[Aim of the exercise] Scan the lines below for "them" and copy the matches.

#### Data provided

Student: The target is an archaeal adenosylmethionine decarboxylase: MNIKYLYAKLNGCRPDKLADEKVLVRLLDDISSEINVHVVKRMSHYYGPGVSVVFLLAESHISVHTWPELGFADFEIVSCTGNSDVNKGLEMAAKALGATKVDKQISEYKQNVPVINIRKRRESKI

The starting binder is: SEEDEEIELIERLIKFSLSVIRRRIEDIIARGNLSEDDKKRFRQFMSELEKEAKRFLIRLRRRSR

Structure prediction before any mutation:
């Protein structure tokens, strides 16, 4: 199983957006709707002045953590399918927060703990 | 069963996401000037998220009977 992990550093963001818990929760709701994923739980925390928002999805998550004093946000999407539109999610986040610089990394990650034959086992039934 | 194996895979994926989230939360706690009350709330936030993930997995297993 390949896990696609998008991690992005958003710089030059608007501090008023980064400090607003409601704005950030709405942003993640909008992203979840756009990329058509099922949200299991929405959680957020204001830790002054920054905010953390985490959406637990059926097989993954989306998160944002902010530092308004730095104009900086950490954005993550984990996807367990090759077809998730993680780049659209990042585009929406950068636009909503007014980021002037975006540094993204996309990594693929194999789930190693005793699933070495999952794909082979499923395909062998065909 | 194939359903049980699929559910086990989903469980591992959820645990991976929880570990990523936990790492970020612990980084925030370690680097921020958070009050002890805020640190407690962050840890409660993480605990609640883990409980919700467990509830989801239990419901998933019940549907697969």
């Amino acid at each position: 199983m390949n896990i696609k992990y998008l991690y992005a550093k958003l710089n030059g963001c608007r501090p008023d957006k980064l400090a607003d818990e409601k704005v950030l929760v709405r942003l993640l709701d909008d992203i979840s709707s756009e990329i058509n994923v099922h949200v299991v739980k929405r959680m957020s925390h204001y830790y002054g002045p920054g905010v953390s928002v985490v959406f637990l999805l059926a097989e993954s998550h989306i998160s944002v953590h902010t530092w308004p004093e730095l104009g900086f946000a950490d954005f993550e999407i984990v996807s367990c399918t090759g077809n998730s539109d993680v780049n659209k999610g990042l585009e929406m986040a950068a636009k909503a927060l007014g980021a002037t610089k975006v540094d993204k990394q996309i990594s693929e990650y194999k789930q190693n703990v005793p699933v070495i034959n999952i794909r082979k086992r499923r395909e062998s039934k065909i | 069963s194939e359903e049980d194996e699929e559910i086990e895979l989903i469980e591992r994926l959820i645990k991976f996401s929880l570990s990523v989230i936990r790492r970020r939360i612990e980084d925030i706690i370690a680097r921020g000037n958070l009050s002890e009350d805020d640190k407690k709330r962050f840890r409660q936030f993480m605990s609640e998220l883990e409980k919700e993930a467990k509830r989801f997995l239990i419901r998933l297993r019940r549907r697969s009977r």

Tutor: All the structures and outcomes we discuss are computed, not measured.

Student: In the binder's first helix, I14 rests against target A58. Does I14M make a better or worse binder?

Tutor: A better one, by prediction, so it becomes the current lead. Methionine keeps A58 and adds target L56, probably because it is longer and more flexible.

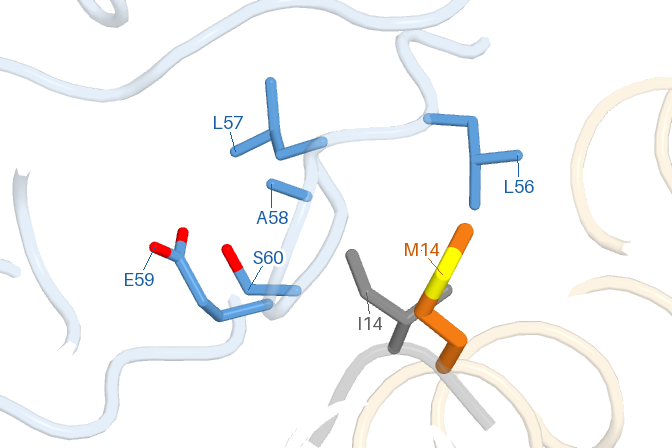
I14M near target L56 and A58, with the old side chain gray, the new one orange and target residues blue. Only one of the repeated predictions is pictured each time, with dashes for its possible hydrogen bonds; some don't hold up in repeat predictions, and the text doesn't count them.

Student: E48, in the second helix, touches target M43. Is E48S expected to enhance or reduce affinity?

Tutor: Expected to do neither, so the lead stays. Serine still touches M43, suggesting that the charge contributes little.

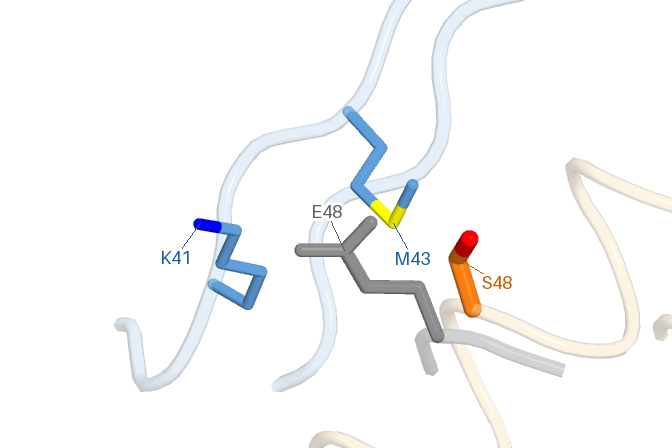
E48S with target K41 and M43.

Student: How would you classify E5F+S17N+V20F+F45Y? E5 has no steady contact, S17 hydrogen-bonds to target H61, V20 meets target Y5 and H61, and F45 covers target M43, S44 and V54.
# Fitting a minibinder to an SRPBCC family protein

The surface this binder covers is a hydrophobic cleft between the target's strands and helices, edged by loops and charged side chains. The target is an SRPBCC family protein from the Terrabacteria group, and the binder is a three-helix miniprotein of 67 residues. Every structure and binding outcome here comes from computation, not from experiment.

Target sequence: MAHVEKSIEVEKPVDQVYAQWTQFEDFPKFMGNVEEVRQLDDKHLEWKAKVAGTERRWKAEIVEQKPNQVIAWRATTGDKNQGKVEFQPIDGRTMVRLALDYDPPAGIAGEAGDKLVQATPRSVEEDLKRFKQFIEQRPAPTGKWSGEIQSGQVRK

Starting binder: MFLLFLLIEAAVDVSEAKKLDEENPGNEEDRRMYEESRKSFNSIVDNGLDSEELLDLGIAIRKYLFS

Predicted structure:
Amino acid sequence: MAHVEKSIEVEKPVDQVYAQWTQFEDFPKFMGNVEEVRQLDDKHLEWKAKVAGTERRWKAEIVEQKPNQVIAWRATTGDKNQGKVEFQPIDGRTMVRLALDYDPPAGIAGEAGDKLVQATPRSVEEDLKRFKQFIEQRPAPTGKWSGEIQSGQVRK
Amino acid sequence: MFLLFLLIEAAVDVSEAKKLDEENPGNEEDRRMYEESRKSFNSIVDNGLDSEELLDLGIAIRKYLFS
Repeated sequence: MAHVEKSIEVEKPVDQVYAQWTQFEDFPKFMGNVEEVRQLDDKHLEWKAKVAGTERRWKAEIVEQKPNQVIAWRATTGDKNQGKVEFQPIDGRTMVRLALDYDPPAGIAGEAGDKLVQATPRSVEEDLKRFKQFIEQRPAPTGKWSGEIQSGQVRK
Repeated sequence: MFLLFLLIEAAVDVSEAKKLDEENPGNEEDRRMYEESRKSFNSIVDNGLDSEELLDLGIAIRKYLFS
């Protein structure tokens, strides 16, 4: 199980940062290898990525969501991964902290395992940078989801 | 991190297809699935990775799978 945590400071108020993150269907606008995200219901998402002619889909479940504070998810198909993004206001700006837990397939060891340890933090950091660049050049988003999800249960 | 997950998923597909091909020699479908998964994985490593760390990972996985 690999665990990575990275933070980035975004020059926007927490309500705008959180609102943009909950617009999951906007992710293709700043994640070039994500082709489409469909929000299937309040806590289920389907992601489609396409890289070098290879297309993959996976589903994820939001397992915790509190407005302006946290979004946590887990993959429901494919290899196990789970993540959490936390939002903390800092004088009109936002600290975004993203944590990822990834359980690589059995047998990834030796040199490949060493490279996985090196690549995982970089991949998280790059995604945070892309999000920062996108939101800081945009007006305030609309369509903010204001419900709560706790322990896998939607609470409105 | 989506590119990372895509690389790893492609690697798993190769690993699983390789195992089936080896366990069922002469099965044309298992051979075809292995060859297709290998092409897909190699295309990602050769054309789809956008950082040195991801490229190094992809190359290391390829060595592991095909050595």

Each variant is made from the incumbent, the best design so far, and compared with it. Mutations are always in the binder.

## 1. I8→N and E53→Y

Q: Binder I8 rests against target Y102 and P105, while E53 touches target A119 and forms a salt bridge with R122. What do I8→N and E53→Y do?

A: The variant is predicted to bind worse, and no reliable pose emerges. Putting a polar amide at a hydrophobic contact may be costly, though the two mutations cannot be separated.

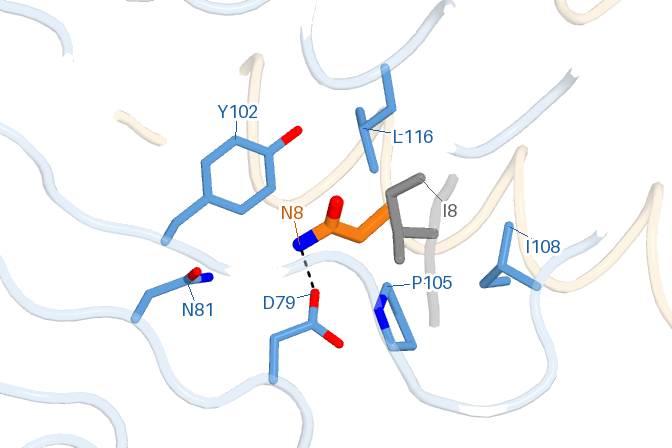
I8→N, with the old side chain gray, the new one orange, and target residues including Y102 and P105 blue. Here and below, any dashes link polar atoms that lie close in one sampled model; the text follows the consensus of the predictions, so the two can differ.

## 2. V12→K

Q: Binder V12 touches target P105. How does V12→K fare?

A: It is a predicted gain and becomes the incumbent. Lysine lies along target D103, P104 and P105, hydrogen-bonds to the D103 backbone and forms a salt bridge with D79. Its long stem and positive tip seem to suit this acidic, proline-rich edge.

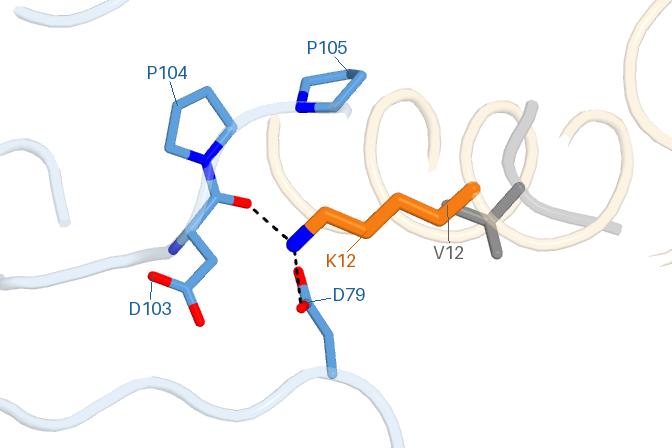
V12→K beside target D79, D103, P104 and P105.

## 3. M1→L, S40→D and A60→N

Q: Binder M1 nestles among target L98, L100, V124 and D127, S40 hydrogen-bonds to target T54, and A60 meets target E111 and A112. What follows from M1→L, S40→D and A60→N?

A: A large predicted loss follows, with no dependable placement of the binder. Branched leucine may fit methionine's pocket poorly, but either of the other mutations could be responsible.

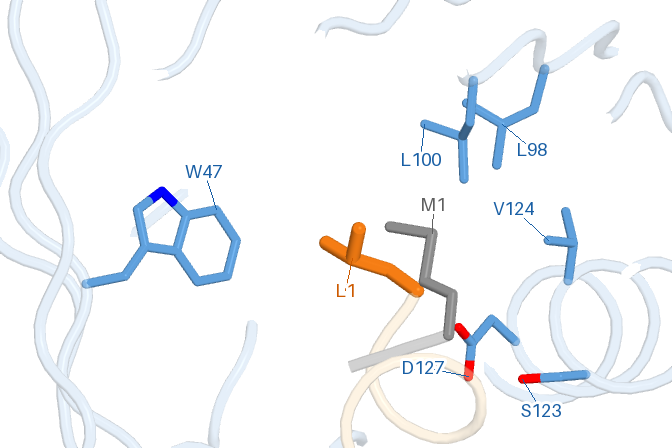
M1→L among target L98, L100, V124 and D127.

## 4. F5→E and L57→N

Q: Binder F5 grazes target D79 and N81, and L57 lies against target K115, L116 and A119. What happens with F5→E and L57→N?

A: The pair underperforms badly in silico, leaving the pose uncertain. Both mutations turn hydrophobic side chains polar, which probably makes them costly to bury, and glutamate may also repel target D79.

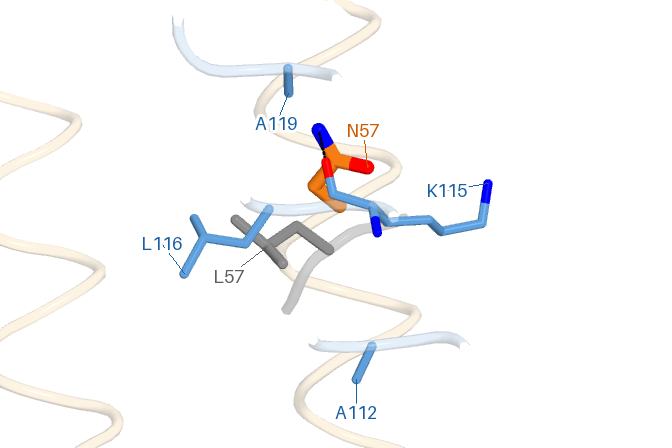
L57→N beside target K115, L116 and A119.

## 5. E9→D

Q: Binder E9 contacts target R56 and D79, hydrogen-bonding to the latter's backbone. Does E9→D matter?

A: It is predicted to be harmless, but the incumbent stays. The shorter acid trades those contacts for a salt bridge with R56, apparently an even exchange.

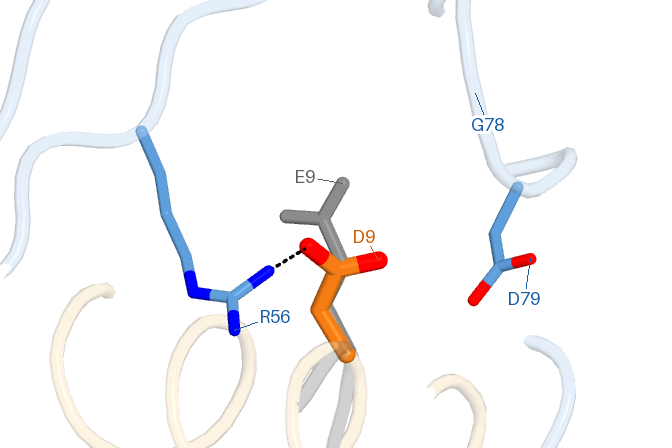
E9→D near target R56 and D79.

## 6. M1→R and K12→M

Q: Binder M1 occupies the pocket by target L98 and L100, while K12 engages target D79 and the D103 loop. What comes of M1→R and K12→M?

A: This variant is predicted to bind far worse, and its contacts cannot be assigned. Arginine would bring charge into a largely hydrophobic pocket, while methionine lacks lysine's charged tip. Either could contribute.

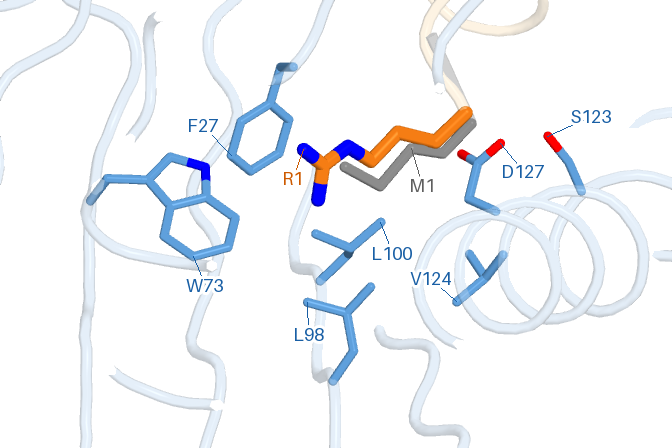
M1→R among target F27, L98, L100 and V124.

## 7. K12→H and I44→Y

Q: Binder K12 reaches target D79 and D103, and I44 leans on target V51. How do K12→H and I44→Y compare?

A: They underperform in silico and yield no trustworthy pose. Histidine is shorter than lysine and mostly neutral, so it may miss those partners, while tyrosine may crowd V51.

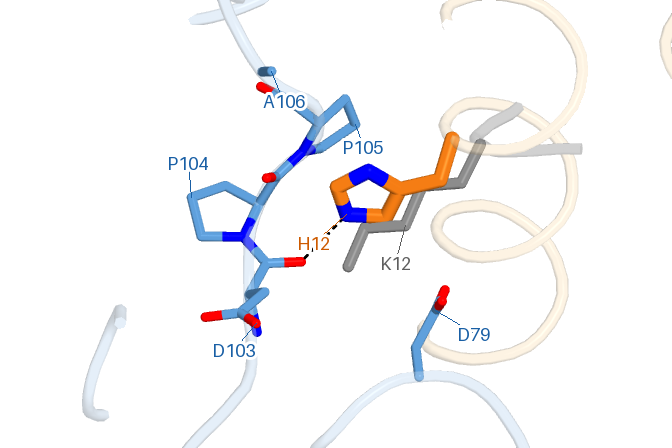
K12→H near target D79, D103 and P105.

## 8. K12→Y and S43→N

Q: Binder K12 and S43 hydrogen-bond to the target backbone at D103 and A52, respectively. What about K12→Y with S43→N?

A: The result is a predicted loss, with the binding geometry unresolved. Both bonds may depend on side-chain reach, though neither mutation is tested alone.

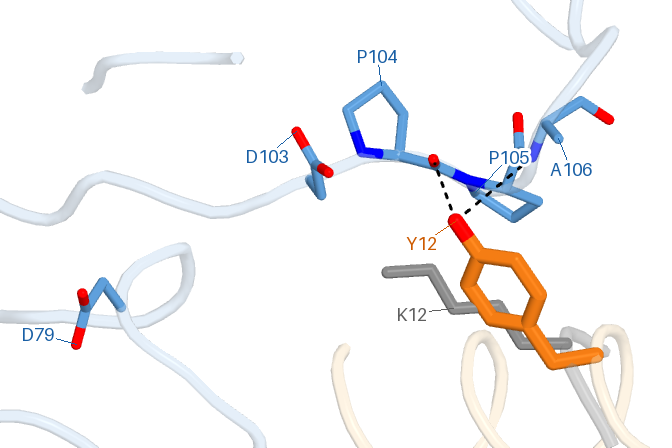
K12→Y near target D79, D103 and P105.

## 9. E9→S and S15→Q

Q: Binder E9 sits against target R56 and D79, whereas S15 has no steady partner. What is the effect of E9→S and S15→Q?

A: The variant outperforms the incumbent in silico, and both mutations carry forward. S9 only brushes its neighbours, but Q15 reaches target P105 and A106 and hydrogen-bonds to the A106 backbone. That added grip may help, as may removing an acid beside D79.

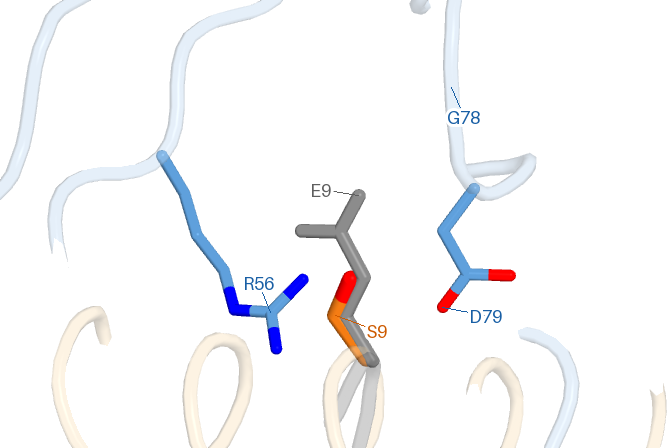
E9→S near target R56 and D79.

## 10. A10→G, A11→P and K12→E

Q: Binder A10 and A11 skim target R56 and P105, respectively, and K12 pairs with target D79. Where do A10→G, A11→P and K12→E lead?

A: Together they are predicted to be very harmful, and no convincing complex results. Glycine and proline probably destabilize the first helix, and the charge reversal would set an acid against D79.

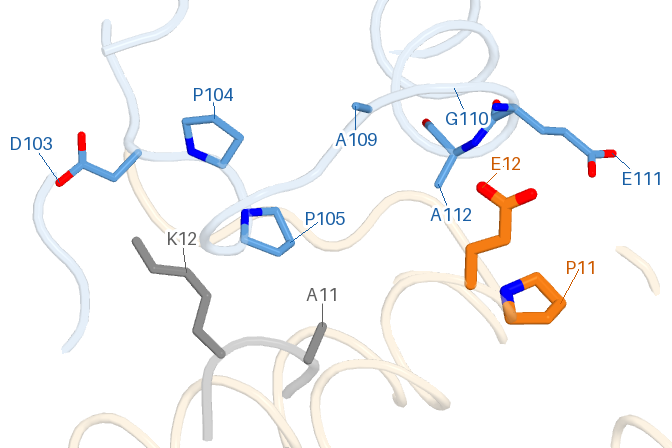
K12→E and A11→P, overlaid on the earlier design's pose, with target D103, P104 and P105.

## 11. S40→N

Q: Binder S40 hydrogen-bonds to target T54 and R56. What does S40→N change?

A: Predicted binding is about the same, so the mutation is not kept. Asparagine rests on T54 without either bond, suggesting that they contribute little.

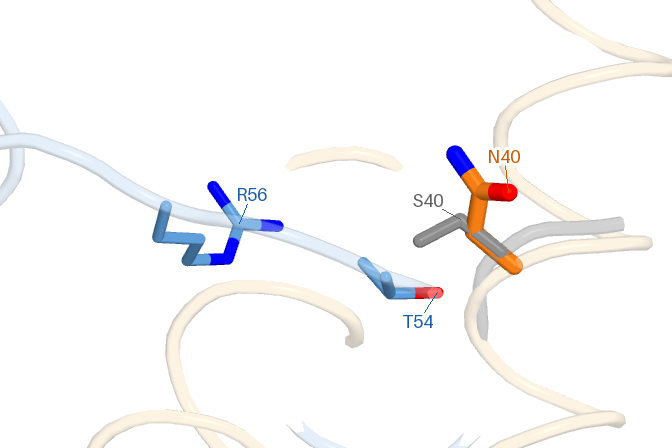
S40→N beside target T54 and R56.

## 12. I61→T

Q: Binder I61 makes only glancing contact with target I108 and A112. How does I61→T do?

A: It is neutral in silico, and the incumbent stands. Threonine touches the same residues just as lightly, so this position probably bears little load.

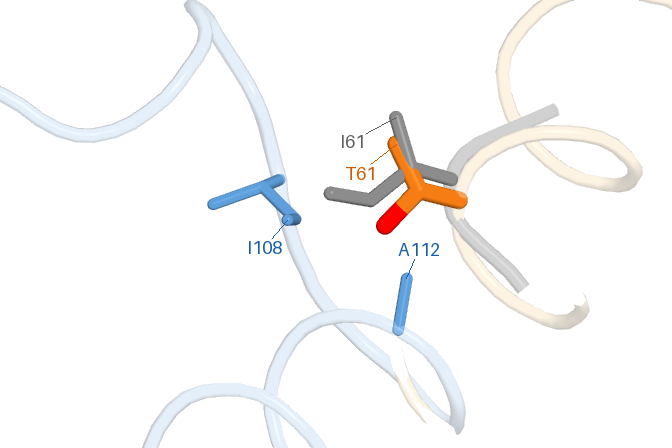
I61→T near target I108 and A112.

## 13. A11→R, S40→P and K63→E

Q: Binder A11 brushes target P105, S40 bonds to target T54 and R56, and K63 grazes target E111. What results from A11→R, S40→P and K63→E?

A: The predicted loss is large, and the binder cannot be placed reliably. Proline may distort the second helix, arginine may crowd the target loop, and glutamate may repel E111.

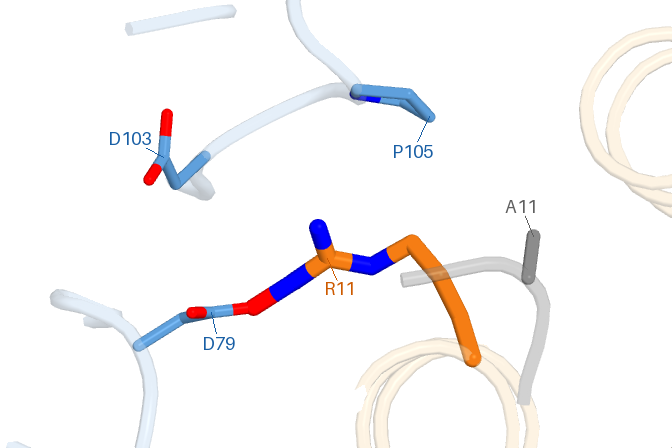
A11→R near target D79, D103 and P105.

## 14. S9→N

########

[Solution to this problem]
I14M near target L56 and A58, with the old side chain gray, the new one orange and target residues blue. Only one of the repeated predictions is pictured each time, with dashes for its possible hydrogen bonds; some don't hold up in repeat predictions, and the text doesn't count them.
A: The pair underperforms badly in silico, leaving the pose uncertain. Both mutations turn hydrophobic side chains polar, which probably makes them costly to bury, and glutamate may also repel target D79.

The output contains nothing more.